The file splist.txt is made of 6 columns: the identifier of the species (from 1 to S), its body size, range, and centroid (all between 0 and 1, as in the original niche model of Williams & Martinez), and the randomly generated carrying capacity and starting population size.

pop is an individual-based simulation model using the output of niche to simulate network dynamics. Note that because pop reads informations within a file called splist.txt, the user can generate this file in any other way. Examples are given in the publication accompanying this program.

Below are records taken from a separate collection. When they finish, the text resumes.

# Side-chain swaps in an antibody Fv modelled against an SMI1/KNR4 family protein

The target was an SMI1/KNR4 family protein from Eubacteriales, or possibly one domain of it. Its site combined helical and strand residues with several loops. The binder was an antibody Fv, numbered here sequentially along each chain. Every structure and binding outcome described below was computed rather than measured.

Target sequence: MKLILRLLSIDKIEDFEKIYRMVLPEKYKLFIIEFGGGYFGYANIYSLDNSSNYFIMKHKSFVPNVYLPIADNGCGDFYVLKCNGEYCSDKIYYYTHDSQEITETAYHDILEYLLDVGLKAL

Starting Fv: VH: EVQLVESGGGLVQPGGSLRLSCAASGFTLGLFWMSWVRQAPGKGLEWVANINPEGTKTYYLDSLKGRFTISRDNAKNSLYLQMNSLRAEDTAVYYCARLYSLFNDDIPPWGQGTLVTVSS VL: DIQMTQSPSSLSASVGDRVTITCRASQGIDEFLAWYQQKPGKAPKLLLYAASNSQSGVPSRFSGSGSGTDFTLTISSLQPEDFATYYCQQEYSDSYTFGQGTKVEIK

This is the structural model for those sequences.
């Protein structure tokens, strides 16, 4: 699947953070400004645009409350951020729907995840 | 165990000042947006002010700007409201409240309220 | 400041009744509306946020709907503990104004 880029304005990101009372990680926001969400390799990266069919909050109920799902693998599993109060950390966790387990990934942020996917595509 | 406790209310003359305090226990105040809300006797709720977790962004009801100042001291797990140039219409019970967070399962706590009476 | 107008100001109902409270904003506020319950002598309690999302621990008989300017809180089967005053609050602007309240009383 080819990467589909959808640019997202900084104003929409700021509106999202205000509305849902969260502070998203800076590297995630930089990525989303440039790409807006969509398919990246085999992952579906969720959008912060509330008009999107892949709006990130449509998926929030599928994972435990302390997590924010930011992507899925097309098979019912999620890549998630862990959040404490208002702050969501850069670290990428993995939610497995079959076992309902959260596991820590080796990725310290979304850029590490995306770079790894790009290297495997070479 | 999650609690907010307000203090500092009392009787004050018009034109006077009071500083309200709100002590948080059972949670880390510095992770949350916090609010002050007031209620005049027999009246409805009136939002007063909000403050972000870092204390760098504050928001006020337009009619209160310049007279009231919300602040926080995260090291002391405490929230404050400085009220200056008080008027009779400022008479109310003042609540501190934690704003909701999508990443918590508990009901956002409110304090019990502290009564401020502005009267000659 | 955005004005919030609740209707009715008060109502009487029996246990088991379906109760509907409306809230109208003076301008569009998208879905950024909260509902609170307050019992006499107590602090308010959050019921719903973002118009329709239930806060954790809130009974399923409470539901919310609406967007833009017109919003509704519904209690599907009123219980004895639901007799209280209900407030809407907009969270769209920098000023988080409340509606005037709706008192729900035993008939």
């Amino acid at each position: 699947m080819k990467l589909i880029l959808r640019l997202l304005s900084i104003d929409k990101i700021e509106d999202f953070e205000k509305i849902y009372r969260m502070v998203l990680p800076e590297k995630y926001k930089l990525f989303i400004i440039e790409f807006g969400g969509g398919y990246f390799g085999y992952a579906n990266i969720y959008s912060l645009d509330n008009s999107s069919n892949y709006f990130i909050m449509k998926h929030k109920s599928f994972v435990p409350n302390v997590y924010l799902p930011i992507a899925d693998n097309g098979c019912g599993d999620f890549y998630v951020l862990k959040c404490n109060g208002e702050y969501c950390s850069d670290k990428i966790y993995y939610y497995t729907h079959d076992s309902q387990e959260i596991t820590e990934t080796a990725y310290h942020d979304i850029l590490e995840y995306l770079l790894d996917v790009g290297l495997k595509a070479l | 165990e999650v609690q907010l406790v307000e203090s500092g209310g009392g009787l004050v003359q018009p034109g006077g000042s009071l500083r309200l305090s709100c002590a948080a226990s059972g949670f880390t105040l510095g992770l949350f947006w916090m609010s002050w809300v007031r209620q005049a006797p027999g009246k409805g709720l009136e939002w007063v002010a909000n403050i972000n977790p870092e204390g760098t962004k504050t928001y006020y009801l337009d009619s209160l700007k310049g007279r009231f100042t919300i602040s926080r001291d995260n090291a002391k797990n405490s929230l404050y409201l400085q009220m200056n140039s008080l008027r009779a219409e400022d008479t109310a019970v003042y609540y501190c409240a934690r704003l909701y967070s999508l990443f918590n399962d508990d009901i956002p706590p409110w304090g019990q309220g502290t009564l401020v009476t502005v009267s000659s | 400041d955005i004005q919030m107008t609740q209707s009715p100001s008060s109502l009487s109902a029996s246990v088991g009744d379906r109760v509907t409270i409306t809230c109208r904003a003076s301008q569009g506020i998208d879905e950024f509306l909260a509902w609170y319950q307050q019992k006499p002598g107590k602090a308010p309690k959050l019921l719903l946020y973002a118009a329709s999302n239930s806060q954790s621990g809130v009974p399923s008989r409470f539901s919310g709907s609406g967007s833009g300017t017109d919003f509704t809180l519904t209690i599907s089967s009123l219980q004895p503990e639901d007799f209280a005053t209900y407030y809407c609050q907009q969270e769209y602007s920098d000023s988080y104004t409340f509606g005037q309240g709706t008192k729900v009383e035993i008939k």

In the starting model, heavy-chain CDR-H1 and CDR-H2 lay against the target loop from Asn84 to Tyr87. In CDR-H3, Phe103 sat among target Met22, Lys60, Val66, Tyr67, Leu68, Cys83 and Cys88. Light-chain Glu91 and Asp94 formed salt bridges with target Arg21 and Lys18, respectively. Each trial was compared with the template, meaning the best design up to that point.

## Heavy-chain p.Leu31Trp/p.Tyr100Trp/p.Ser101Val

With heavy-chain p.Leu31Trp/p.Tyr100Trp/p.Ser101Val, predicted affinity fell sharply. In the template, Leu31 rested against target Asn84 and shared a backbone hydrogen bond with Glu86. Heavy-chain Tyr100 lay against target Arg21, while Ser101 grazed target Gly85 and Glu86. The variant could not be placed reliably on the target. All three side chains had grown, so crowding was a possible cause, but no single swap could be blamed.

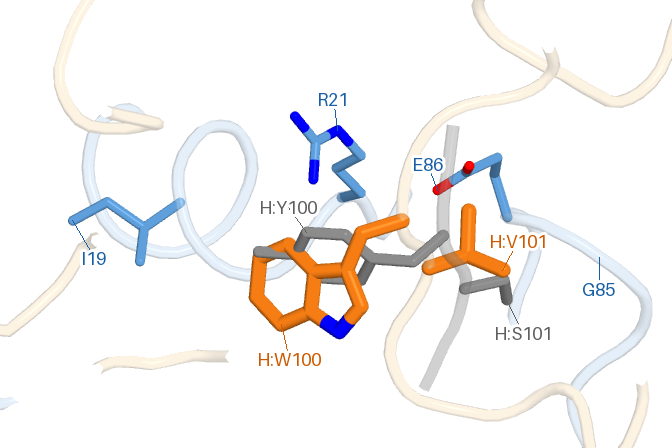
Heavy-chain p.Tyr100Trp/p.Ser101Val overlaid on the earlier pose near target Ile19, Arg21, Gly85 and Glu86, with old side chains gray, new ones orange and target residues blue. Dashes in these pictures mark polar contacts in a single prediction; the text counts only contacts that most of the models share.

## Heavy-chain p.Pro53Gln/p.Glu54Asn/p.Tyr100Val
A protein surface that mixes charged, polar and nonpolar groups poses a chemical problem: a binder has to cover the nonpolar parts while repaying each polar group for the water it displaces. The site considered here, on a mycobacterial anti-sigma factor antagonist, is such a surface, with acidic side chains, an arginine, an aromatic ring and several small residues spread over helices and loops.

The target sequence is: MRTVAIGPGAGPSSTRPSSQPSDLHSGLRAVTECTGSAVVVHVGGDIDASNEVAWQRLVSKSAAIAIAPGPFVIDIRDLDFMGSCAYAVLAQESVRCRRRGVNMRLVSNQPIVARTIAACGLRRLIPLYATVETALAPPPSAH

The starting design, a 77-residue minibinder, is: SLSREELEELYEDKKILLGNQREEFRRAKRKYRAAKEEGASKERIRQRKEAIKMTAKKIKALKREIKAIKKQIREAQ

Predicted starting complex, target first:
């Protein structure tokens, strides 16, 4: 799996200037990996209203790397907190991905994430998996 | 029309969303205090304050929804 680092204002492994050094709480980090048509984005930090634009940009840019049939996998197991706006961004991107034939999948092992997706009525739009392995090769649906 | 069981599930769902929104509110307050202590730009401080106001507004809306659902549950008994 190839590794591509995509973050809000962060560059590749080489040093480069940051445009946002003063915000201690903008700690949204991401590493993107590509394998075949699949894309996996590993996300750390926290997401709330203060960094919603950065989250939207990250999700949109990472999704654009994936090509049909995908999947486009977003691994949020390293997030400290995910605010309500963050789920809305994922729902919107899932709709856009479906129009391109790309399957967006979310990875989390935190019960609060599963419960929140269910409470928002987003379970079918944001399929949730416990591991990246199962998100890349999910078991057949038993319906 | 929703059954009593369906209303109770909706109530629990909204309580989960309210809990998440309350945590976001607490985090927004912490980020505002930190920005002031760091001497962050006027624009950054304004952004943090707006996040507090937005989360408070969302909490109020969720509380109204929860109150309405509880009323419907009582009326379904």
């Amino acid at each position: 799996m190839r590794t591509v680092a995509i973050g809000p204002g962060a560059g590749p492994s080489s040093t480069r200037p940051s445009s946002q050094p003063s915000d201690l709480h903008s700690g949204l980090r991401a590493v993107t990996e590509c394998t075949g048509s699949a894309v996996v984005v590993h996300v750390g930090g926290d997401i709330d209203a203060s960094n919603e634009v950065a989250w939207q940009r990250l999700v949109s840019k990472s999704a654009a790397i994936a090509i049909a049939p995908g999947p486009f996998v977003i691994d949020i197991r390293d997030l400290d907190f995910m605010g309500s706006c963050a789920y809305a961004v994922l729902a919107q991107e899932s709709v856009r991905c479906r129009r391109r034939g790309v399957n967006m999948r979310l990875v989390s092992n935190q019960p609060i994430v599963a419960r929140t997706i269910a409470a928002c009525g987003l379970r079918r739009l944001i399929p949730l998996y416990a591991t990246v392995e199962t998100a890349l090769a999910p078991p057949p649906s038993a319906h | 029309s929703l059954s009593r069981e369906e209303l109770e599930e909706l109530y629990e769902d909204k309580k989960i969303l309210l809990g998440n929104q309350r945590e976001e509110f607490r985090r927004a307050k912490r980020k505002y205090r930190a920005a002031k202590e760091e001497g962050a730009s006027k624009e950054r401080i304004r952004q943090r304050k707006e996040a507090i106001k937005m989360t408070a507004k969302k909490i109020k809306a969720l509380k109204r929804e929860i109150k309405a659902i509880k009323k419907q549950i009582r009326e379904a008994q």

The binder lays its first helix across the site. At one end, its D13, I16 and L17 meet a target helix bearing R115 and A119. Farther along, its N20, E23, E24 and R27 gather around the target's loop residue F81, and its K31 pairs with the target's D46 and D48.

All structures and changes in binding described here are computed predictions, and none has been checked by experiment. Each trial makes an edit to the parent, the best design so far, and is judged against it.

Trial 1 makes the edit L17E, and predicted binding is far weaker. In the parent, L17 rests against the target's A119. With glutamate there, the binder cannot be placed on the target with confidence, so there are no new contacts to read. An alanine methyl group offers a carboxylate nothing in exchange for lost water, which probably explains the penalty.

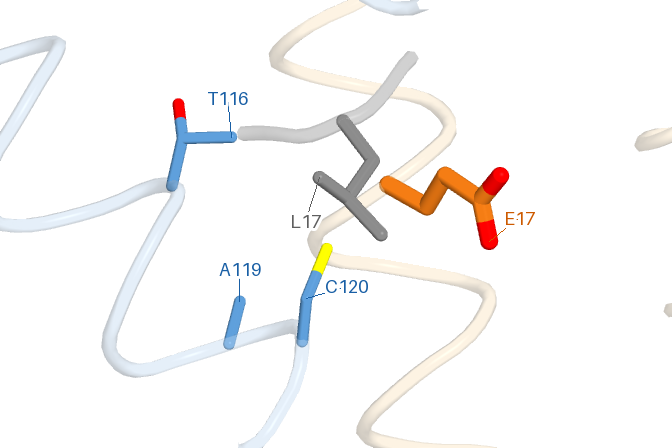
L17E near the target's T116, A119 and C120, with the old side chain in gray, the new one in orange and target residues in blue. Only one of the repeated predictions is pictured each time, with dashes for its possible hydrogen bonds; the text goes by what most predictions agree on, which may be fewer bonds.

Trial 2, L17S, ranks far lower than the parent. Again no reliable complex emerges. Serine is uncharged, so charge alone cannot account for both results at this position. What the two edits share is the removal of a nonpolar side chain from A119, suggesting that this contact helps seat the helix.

The executable generated after compilation requires a number of arguments:

1. the file in which the species list is stored (splist.txt, unless another file was generated)
2. an integer giving the number of species in the flile splist.txt
3. an integer telling whether to use body size to determine feeding range (1) or only neutral dynamics (0)
4. an integer giving the simulation time
5. an integer giving the number of timesteps that should be recovered by the end of the simulation
6. the prefix of the output file
7. an integer telling whether there is migration at each timestep (1for migration, 0 for no migration)
8. an integer telling how many individuals are added at each time step
9. an integer telling whether the system starts with all species (0), or whether it should be assembled species-by-species (1)

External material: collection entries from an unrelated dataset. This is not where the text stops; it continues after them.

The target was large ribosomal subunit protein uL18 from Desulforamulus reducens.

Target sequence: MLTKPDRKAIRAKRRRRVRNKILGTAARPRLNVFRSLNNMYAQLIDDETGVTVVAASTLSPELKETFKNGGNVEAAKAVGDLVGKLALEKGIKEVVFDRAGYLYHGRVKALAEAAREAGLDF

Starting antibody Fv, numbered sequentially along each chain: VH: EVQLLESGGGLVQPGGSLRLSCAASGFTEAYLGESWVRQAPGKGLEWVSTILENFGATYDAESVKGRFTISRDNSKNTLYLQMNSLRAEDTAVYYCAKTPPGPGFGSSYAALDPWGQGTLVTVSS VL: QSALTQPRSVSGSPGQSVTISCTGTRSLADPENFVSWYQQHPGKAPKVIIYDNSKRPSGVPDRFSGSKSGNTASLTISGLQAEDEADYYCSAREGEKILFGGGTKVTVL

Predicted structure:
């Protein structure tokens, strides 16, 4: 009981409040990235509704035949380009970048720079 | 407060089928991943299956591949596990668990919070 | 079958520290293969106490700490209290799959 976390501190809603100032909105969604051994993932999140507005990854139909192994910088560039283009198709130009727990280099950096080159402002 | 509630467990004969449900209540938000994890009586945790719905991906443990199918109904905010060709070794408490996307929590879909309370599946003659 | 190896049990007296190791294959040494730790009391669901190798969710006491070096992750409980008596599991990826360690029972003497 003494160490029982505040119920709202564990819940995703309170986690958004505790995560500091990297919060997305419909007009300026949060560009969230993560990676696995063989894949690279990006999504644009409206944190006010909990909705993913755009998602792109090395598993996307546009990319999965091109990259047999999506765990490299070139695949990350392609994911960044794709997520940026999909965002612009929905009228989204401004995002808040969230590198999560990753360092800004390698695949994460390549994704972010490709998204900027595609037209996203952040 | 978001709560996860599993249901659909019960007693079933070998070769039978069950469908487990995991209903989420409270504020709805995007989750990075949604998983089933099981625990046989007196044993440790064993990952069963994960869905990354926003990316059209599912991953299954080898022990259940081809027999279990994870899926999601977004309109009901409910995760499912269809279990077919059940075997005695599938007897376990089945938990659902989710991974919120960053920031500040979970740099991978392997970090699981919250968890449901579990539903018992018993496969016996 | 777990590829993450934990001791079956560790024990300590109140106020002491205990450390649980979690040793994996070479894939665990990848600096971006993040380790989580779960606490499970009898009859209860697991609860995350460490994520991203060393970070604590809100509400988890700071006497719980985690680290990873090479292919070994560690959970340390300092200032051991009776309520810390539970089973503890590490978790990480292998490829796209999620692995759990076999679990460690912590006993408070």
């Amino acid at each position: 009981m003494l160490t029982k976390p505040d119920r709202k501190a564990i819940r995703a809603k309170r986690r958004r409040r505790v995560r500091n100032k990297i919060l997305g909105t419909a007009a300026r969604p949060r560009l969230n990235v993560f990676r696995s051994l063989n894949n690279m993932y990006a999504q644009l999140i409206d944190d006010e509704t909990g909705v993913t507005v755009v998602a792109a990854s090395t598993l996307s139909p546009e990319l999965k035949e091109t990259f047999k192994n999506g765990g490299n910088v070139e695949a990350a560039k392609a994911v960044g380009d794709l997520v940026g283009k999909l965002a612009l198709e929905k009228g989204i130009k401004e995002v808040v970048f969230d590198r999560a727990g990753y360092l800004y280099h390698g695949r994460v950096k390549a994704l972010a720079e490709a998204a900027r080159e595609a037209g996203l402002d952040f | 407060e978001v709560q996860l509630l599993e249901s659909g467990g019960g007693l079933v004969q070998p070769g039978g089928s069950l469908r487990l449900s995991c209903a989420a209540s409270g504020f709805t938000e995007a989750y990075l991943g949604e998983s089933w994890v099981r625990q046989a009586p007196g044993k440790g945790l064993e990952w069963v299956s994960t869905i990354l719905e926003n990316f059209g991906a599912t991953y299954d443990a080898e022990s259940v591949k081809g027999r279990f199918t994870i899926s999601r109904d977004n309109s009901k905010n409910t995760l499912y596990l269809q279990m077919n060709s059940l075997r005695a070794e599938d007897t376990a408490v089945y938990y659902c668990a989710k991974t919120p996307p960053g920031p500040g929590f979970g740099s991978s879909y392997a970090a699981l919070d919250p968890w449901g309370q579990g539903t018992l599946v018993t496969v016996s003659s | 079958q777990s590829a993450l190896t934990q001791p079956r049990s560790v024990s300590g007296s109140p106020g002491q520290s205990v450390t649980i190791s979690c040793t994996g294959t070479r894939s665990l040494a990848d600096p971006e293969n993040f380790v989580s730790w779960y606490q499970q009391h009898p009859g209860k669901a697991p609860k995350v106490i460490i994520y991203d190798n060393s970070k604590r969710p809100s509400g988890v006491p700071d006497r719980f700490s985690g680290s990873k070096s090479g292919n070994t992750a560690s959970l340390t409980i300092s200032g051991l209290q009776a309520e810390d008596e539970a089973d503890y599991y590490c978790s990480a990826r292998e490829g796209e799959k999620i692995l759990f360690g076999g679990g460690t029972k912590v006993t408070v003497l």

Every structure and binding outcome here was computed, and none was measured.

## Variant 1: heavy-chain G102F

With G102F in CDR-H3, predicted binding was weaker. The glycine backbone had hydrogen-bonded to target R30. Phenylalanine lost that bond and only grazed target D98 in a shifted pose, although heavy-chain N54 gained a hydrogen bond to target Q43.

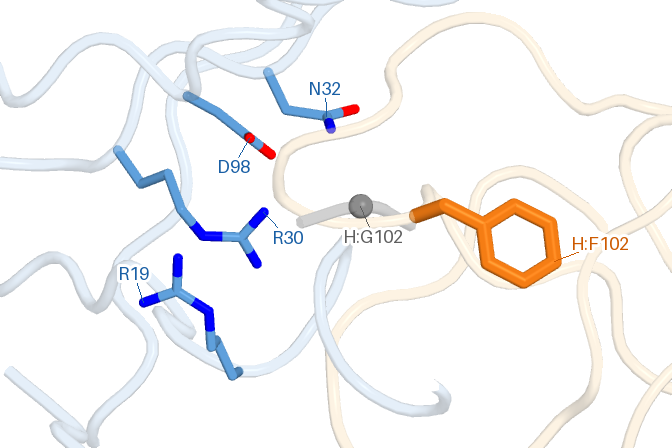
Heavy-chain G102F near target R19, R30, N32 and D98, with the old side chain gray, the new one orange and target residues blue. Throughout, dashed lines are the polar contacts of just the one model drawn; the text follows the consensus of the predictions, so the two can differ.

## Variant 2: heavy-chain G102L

The pop sub-program generates json files, following the following scheme:

{
   "name":"argument 6",
   "species":{
      "0":{"n": 0.84, "r": 0.02, "c": 0.61, "K": 183},
      "1":{"n": 0.11, "r": 0.10, "c": 0.08, "K": 504},
      ...
   },
   "times":[
      "0":{
         "pop":{
            "0": 121,
            "1": 104,
            ...
         },
         "int":[
         {"pred": 0, "prey": 4},
         {"pred": 3, "prey": 3},
         ...
         ]
      }
   ]
}

The species arry has S elements, containing the species identifier, the niche model parameters n, c and r, and the carrying capacity K. The times array has one element per recorded timestep, with each entry being composed of an array pop (identifier of the species and current population size), and an array int (identifier of the predator and the prey). Take together, these elements are enough to reconstruct (i) population sizes and (ii) network structure over time. This object can then easily be parsed using JSON parsers in various languages (json in Python, rjson in R).